If education, training, tools, frameworks, and bug bounties won’t rid us of web applications that fall to these risks, then what are we to do? (This is a question that gets bantered about frequently at security conferences.) It is certainly worth an honors thesis in sociology to study this question rigorously, but failing that, I will unoriginally suggest that part of the fault lies with the way that developers learn to program and use reference materials after they have learned.
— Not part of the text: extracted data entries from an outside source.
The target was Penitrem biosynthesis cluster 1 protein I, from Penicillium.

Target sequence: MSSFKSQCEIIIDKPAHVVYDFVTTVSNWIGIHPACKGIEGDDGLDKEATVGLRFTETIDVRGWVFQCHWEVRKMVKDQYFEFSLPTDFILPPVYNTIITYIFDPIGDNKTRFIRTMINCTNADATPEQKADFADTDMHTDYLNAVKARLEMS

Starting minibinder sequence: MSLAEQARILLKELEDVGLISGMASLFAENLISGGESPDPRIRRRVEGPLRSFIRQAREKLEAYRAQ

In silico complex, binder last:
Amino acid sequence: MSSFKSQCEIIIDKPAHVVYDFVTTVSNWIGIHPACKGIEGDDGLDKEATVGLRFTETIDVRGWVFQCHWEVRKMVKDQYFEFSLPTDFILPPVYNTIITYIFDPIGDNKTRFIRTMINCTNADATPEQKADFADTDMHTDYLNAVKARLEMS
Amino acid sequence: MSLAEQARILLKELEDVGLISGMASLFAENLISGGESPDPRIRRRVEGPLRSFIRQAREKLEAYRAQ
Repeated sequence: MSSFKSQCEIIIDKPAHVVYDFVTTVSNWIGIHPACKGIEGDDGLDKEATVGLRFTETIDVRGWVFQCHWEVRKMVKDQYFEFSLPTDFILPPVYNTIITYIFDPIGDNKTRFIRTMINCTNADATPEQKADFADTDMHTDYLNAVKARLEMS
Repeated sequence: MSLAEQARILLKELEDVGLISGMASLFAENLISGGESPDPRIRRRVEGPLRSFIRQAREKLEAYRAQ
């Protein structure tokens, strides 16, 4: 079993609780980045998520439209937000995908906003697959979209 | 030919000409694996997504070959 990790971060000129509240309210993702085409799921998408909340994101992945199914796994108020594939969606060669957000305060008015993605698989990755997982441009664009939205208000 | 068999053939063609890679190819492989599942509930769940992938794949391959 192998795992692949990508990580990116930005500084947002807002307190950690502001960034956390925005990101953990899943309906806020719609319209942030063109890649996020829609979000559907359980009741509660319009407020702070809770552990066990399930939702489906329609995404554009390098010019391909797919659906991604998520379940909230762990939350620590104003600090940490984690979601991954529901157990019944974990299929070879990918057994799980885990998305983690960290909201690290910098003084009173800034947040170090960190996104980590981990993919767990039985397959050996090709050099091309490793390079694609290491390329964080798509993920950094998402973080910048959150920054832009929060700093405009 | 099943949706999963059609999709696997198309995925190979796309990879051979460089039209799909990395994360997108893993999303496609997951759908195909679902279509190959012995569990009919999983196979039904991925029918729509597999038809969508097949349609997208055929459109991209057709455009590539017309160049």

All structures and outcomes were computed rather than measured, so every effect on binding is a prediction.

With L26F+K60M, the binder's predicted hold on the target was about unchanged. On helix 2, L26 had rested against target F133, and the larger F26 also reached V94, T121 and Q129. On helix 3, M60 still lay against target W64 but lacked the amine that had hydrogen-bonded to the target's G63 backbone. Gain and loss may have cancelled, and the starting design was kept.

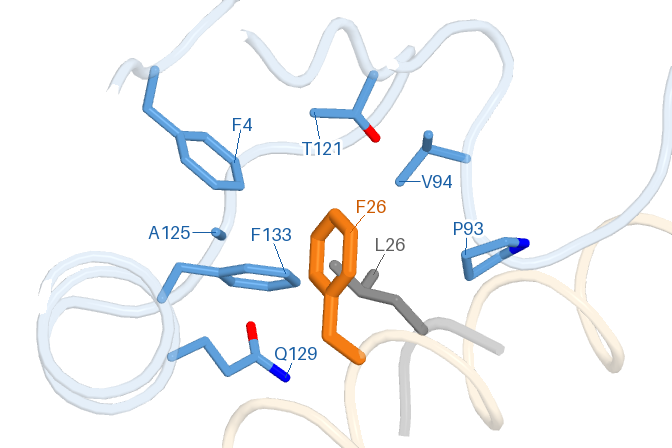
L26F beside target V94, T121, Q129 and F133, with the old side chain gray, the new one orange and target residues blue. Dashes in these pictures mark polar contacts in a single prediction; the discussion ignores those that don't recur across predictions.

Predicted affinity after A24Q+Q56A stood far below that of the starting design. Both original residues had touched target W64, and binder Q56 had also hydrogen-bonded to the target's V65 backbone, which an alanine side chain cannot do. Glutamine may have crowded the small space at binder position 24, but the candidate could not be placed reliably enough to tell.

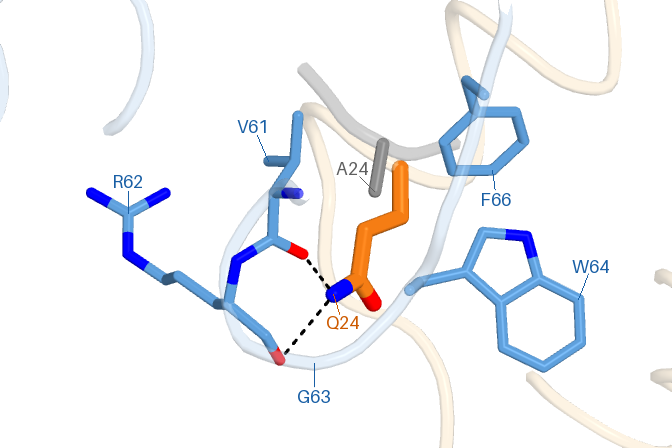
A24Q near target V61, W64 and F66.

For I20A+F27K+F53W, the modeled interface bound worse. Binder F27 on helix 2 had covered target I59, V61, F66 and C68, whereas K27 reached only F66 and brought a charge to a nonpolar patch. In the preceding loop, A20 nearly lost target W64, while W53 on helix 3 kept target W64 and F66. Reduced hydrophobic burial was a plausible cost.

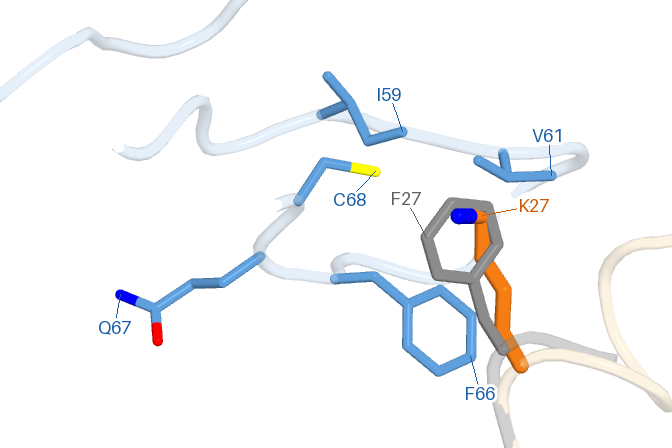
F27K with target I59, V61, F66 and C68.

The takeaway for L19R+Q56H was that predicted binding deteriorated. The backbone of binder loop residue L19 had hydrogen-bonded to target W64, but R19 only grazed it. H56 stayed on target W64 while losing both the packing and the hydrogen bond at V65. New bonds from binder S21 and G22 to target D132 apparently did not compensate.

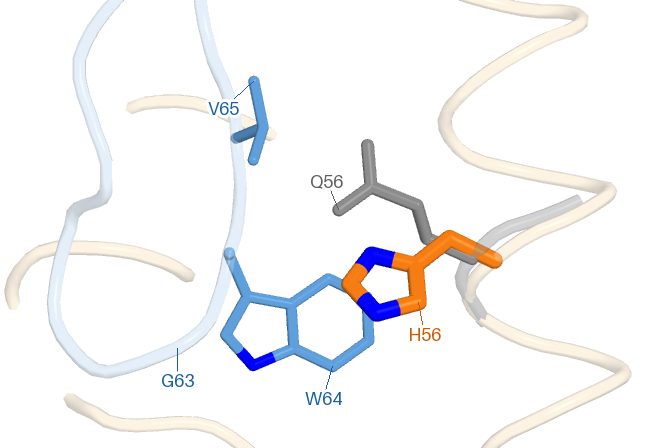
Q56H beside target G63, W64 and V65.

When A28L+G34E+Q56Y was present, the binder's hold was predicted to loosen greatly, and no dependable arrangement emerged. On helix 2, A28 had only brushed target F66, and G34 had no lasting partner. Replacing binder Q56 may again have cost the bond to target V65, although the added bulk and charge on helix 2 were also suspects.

All of this information gets labelled “security” and is not core to learning how to code. Intro classes abstract away complexity including security concerns to get the the heart of the concept that they are trying to teach. Example code also regularly omits checks, which complicate the example without elucidating the core concept. API documentation often covers the functionality of the API, but omits information how how the API can be misused and how it should be properly used.  An example will illustrate what I mean:

From the OWASP Top 10:

[A1: Injection] The application uses untrusted data in the construction of the following vulnerable SQL call: String query = “SELECT * FROM accounts WHERE custID=’” + request.getParameter(“id”) + “‘”;

… the attacker modifies the ‘id’ parameter value in her browser to send: ‘ or ‘1’=’1. … This changes the meaning of both queries to return all the records from the accounts table.

In fact, two of the top 10 problems in the OWASP list are caused by creating problematic select statements for use in querying data from the backing database for the web application. Let’s take a look at what the MySQL developer documentation says about security issues in the documentation for the SELECT statement:

 “   “

That is not a typo. You are reading that correctly.

These issues are not addressed at all by the developer documentation for the SELECT statement. The only mention of security in the API documentation web page for SELECT is in the user comments. I can hear you protesting already, “That’s not fair. Web applications are just one usage model for the database; web developers should be looking at language-specific information for creating their SELECT statement; and it would be unclean to muddy up the documentation with security information that applies to just one database workload.”

You are absolutely right. I cannot argue that point. It is unpalatable, but after more than a decade of facing these issues (over and over and over again), isn’t it worth a little messiness to try another approach to solving the problem?

In fact, none of the top five search returns for the query “mysql select” mentions anything about any security implications, although two of the pages are about creating select statements for use with PHP. (I gave up looking after scanning the first three pages of search results to no avail. Your millage may vary since search results change over time and are often customized.)

A recent study found that cybersecurity education at the college level is weak. Top universities don’t require it and, in some cases, don’t provide cybersecurity coursework. However, even if universities did provide rigorous cybersecurity training (and it is absolutely essential that they do so), the impact on web application developers would not be profound. The 2016 Stack Overflow developer survey shows that the majority of developers are self-taught. Only 43 percent of developers have a BA or a BS in computer science or a related field.

My take on all of this is simple  writing yet another “security” paper isn’t going to do the trick. Security practitioners need to do a better job of getting our messages integrated into core developer documentation.